A distinct mitochondrial myopathy, lactic acidosis and sideroblastic anemia (MLASA) phenotype associates with YARS2 mutations

Abstract

Nuclear-encoded disorders of mitochondrial translation are clinically and genetically heterogeneous. Genetic causes include defects of mitochondrial aminoacyl-tRNA synthetases, and factors required for initiation, elongation and termination of protein synthesis as well as ribosome recycling. We report on a new case of myopathy, lactic acidosis and sideroblastic anemia (MLASA) syndrome caused by defective mitochondrial tyrosyl aminoacylation. The patient presented at 1 year with anemia initially attributed to iron deficiency. Bone marrow aspirate at 5 years revealed ringed sideroblasts but transfusion dependency did not occur until 11 years. Other clinical features included lactic acidosis, poor weight gain, hypertrophic cardiomyopathy and severe myopathy leading to respiratory failure necessitating ventilatory support. Long-range PCR excluded mitochondrial DNA rearrangements. Clinical diagnosis of MLASA prompted direct sequence analysis of the YARS2 gene encoding the mitochondrial tyrosyl-tRNA synthetase, which revealed homozygosity for a known pathogenic mutation, c.156C>G;p.F52L. Comparison with four previously reported cases demonstrated remarkable clinical homogeneity. First line investigation of MLASA should include direct sequence analysis of YARS2 and PUS1 (encoding a tRNA modification factor) rather than muscle biopsy. Early genetic diagnosis is essential for counseling and to facilitate appropriate supportive therapy. Reasons for segregation of specific clinical phenotypes with particular mitochondrial aminoacyl tRNA-synthetase defects remain unknown.
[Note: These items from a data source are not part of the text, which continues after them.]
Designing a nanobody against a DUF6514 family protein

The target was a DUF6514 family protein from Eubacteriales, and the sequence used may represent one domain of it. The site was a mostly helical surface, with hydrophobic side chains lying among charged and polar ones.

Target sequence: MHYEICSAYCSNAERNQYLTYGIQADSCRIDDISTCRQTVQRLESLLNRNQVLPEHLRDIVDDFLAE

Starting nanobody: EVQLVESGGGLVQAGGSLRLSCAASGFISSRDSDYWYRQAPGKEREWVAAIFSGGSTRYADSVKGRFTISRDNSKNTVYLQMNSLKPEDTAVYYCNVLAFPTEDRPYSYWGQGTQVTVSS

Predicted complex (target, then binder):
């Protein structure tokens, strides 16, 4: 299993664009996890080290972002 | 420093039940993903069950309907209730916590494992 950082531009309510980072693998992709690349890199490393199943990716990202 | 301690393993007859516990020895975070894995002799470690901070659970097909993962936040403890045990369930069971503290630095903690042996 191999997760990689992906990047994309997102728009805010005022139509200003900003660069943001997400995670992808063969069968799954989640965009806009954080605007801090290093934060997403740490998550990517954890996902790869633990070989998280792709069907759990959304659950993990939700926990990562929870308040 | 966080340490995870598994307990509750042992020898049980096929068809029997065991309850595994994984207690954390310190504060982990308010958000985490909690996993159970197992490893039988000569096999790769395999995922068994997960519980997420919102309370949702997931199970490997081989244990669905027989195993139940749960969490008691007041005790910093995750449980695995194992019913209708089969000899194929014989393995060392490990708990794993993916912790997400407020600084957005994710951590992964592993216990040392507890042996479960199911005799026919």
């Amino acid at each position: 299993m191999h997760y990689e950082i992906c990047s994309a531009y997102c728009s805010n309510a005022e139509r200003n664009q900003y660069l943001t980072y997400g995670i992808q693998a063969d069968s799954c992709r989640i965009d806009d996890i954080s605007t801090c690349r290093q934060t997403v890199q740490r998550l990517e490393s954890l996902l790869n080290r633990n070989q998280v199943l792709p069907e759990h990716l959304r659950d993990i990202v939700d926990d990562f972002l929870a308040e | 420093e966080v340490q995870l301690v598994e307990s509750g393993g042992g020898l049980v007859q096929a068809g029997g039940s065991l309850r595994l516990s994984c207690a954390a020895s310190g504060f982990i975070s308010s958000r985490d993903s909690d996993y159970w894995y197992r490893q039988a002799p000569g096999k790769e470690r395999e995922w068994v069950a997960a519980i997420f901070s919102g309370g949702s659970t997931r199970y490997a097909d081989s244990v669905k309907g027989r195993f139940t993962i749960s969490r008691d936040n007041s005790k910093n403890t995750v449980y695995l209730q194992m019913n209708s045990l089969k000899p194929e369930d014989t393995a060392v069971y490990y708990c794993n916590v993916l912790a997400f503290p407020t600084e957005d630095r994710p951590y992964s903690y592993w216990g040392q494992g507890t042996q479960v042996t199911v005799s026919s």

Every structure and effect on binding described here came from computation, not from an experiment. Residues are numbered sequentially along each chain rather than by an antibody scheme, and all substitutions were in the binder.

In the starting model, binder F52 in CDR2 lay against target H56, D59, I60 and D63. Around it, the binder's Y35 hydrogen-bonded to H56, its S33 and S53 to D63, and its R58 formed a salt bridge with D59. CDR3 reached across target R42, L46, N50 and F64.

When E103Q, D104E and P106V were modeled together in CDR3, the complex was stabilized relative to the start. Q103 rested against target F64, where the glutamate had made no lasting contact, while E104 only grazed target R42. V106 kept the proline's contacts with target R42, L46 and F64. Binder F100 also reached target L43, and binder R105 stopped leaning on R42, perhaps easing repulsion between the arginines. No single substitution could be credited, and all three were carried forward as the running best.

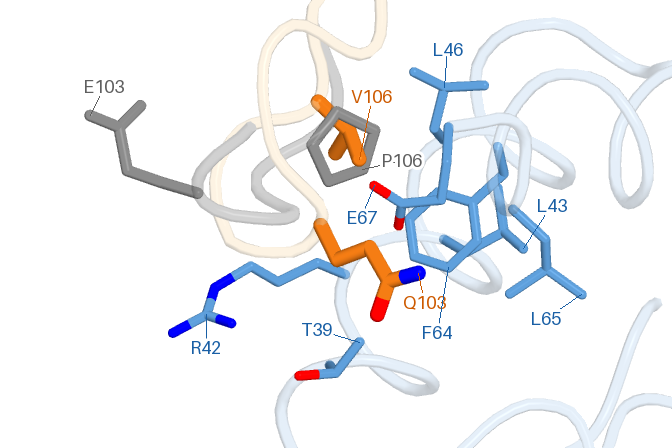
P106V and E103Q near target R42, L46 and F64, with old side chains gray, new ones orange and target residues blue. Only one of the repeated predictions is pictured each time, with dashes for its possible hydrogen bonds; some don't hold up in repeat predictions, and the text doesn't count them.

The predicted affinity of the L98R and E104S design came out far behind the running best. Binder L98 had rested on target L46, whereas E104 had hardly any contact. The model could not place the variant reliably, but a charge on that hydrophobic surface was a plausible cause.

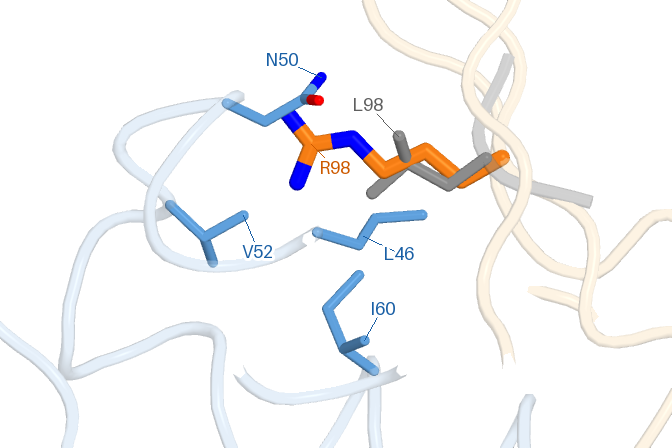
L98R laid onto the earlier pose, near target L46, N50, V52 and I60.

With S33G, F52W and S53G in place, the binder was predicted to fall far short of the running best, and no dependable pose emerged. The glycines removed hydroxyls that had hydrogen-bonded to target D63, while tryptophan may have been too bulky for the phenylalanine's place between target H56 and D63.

Keywords: MLASA; YARS2; lactic acidosis; mitochondrial disease; mitochondrial myopathy; sideroblastic anemia.

Figure 1

a: Bone marrow aspirate stained for iron with Perls' Prussian blue stain (original magnification 60×). Arrows indicate two of the numerous ringed sideroblasts seen. b: Sequence electropherogram of part of exon 1 of the YARS2 gene. The control sequence is wild-type homozygous (top panel) whilst the patient is homozygous for the c.156C>G mutation resulting in proline to leucine substitution (second panel) and the parents are both heterozygous (lower two panels).